Graduate Training in Neuroscience
University of Washington
Richard D. Palmiter
Professor, Department of Biochemistry; Investigator, HHMI; Adjunct Professor, Genome Sciences
Dr. Palmiter's lab uses genetic techniques to explore the role of neurotransmitters in the development and function of the mammalian nervous system. Most recently they have used gene inactivation methods to produce mice that cannot make noradrenaline, dopamine, or neuropeptide Y. Mice that cannot make noradrenaline die as embryos but they can be rescued to birth pharmacologically. After birth they develop quite normally without further intervention.
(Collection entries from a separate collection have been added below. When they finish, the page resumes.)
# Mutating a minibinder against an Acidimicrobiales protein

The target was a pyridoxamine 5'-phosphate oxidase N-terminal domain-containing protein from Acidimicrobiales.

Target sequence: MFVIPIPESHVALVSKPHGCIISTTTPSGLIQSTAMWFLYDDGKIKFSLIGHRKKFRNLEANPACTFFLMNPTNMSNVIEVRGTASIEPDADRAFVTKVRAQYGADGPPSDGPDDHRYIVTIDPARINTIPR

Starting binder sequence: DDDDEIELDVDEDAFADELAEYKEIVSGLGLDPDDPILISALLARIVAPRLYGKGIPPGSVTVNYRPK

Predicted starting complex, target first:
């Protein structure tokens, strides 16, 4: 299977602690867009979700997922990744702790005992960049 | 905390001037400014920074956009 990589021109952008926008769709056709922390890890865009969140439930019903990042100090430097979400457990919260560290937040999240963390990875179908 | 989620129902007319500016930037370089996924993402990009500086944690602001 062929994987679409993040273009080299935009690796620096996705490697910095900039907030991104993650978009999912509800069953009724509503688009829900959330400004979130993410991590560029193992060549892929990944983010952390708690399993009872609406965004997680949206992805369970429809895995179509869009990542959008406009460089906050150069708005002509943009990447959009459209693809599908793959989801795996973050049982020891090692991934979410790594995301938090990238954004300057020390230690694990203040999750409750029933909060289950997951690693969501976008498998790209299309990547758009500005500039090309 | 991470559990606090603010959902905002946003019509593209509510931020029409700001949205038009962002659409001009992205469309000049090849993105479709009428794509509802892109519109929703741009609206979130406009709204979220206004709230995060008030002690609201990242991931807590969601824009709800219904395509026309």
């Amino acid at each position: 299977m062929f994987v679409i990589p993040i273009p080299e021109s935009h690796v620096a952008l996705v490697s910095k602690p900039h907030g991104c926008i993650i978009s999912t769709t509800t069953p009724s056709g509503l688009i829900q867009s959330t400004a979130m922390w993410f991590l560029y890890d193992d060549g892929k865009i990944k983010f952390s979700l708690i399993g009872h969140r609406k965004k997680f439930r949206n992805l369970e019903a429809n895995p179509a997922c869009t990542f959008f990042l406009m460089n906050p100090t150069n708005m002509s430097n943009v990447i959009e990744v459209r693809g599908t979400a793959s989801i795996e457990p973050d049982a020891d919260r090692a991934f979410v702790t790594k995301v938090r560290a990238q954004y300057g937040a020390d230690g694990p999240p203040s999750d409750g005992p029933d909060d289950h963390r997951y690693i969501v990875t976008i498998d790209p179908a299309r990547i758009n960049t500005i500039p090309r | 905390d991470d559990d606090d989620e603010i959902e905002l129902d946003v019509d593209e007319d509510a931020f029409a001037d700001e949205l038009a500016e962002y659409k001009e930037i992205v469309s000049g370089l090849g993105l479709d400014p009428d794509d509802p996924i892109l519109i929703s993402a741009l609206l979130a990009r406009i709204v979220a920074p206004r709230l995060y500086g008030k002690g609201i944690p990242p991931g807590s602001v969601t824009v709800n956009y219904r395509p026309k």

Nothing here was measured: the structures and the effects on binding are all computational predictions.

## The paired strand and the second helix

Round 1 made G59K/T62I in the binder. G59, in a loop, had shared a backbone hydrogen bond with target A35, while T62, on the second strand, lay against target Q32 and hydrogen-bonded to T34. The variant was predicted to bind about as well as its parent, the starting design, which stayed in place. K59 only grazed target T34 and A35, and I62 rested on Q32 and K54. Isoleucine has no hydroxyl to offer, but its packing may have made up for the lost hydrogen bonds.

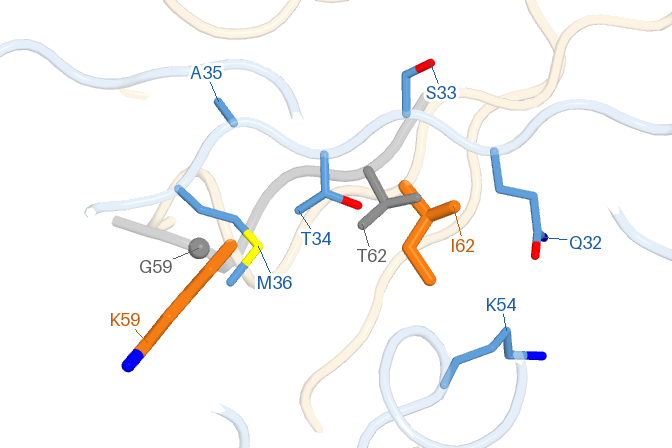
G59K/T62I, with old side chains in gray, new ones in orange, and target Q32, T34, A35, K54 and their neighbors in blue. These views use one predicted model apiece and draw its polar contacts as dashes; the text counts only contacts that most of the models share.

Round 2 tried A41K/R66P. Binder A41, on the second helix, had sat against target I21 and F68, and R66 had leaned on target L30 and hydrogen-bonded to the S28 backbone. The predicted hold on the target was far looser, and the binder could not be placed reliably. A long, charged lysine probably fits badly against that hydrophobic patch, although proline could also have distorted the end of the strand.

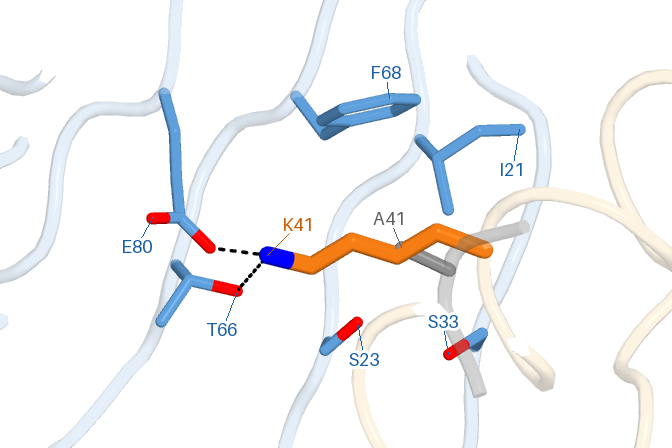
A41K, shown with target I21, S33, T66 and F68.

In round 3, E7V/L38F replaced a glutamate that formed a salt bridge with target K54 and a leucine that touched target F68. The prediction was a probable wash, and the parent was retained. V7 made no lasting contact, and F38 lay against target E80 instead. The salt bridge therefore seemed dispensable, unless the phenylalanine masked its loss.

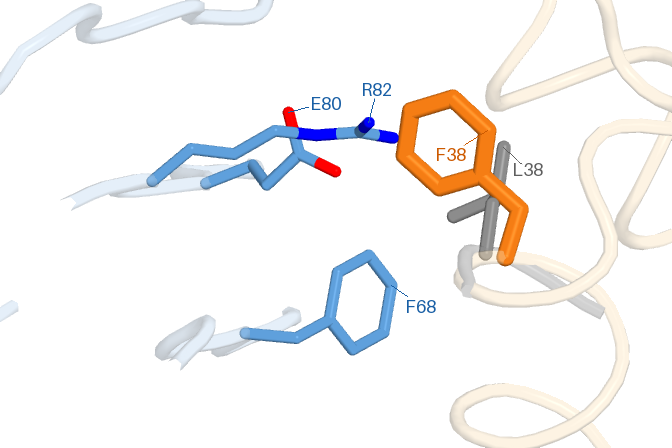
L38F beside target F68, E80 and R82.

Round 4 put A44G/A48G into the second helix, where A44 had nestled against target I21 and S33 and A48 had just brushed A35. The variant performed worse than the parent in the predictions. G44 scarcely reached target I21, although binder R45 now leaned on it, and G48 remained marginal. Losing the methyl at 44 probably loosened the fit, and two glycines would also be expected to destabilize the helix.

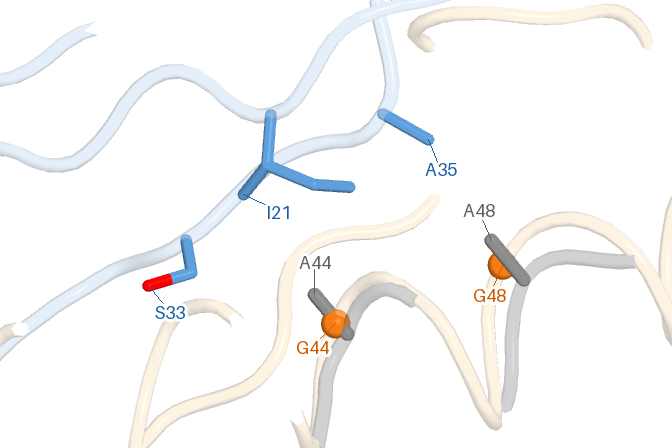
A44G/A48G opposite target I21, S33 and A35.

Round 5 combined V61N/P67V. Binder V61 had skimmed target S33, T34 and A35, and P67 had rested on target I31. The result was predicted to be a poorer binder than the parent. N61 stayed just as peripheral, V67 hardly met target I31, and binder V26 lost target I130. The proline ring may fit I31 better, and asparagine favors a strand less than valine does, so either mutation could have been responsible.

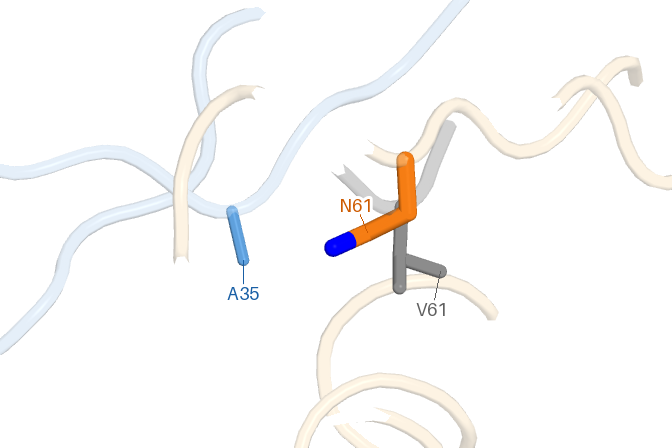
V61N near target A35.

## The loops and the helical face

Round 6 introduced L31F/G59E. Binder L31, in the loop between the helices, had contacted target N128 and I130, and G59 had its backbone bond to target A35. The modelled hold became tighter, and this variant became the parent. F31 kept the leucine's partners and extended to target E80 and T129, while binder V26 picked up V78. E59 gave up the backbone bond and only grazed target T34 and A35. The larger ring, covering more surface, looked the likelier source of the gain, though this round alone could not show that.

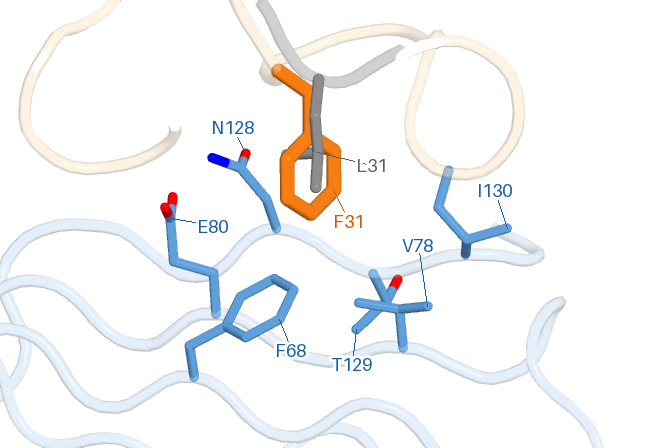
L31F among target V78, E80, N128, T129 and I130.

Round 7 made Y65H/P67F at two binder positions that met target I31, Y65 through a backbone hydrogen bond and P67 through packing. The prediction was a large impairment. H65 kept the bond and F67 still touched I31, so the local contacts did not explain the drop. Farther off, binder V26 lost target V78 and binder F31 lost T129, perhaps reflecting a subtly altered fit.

However, they are very cold sensitive, males are infertile, females are poor mothers and there are numerous subtle learning and motor deficits. Mice that cannot make dopamine are born and begin to grow normally but after about 2 weeks of age they become hypoactive and stop nursing and will die without intervention. They can be rescued by daily administration of L-DOPA. The role of dopamine in the regulation of appetite is particularly intriguing. The lab is using pharmacological, genetic and gene therapy approaches to dissect the pathways involved. The lab has also been exploring the function of NPY because injection of NPY into the brain stimulates voracious feeding; however, mice lacking NPY eat and grow normally. The lab is trying to understand the discrepancy between the pharmacological and genetic results. This lab is also studying the role of zinc as a neuromodulator. Zinc is packaged in synaptic vesicles with glutamate in some neurons. The lab has produced mice that cannot transport zinc into the vesicles and is now studying their behavior. The overall effect of removing zinc from synaptic vesicles is heightened neural excitability which manifests as increased susceptibility to epileptic seizures. This suggests that zinc is an inhibitory neuromodulator but the receptor(s) involved are not known.